What you should do>
Write the listing below out again exactly, though only as far as the line with "In silico complex, binder", which is included.

Source material>
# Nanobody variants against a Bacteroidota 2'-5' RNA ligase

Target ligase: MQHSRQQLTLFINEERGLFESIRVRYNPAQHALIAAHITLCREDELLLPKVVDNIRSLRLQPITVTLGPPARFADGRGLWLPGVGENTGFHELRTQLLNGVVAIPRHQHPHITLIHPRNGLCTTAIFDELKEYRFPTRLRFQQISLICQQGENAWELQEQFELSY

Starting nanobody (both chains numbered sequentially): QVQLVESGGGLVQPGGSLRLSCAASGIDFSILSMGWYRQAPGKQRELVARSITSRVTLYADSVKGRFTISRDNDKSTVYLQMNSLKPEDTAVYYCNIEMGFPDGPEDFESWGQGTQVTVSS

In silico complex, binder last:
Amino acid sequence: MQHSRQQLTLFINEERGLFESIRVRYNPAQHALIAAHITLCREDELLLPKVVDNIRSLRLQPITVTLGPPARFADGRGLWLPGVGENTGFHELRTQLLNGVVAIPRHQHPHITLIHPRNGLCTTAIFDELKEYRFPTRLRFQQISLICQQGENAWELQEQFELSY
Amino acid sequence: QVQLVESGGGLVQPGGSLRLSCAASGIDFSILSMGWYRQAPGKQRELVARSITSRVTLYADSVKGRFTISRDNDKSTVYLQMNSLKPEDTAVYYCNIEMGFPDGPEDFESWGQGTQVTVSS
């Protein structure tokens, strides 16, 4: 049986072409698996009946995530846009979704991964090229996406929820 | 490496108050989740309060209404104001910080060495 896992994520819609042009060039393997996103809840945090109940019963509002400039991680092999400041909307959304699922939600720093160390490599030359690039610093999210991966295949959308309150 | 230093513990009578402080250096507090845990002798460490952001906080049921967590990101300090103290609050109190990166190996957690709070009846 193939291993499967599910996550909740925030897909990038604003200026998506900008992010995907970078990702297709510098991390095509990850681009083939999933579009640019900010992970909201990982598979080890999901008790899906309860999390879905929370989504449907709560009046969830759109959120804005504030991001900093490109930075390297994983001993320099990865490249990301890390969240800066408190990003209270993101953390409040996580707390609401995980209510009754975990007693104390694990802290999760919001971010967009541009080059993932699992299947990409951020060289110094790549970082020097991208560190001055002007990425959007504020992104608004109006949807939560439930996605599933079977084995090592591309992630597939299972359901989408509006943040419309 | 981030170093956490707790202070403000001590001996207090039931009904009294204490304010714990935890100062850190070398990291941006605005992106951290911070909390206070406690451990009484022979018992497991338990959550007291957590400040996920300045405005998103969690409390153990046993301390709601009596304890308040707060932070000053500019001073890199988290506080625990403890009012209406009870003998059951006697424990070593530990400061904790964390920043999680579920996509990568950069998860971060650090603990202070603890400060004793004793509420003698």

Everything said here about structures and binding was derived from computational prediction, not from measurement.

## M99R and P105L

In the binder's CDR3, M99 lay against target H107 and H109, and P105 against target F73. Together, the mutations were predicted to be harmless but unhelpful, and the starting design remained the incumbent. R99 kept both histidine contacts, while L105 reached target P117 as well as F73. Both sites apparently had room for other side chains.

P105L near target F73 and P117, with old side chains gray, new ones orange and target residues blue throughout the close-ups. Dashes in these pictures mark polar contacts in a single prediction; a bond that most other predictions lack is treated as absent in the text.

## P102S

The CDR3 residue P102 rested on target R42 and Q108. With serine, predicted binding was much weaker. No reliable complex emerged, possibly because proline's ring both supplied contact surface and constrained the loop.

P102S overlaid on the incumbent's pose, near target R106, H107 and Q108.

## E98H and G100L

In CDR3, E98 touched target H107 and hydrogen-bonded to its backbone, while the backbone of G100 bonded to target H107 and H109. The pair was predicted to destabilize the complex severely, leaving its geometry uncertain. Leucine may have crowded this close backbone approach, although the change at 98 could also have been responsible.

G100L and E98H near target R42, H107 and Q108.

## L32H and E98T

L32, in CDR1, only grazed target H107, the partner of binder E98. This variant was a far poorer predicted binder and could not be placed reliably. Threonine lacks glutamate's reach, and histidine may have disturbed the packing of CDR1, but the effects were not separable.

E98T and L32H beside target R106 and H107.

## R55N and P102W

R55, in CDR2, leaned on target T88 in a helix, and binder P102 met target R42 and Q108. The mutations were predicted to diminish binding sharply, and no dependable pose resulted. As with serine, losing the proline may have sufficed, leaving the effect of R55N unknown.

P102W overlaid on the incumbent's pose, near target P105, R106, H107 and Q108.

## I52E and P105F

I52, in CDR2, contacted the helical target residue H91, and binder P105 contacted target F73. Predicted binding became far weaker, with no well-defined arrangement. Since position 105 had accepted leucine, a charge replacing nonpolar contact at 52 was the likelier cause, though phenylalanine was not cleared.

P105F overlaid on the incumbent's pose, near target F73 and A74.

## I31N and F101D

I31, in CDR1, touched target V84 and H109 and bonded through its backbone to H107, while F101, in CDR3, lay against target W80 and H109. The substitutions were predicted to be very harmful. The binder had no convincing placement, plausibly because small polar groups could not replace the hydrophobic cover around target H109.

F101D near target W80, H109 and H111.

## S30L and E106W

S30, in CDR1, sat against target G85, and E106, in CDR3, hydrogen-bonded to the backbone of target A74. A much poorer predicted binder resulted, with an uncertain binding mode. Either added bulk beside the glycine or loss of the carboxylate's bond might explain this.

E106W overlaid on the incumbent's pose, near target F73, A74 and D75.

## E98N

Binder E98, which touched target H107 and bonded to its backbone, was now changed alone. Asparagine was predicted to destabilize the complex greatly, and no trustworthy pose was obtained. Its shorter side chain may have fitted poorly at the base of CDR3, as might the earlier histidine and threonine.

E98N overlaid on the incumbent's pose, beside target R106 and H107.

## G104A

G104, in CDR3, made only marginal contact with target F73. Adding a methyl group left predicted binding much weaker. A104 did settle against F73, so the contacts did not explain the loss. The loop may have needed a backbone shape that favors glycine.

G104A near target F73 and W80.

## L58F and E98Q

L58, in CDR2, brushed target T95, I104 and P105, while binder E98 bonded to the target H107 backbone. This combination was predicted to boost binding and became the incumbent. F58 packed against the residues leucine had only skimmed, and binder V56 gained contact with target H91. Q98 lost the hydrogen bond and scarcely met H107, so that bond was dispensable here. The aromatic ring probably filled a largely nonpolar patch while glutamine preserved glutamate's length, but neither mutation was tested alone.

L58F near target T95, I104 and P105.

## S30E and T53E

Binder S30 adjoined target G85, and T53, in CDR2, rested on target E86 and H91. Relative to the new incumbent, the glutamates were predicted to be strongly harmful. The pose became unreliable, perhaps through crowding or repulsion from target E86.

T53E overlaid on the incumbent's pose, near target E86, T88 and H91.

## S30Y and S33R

Response to this task>
# Nanobody variants against a Bacteroidota 2'-5' RNA ligase

Target ligase: MQHSRQQLTLFINEERGLFESIRVRYNPAQHALIAAHITLCREDELLLPKVVDNIRSLRLQPITVTLGPPARFADGRGLWLPGVGENTGFHELRTQLLNGVVAIPRHQHPHITLIHPRNGLCTTAIFDELKEYRFPTRLRFQQISLICQQGENAWELQEQFELSY

Starting nanobody (both chains numbered sequentially): QVQLVESGGGLVQPGGSLRLSCAASGIDFSILSMGWYRQAPGKQRELVARSITSRVTLYADSVKGRFTISRDNDKSTVYLQMNSLKPEDTAVYYCNIEMGFPDGPEDFESWGQGTQVTVSS

In silico complex, binder last:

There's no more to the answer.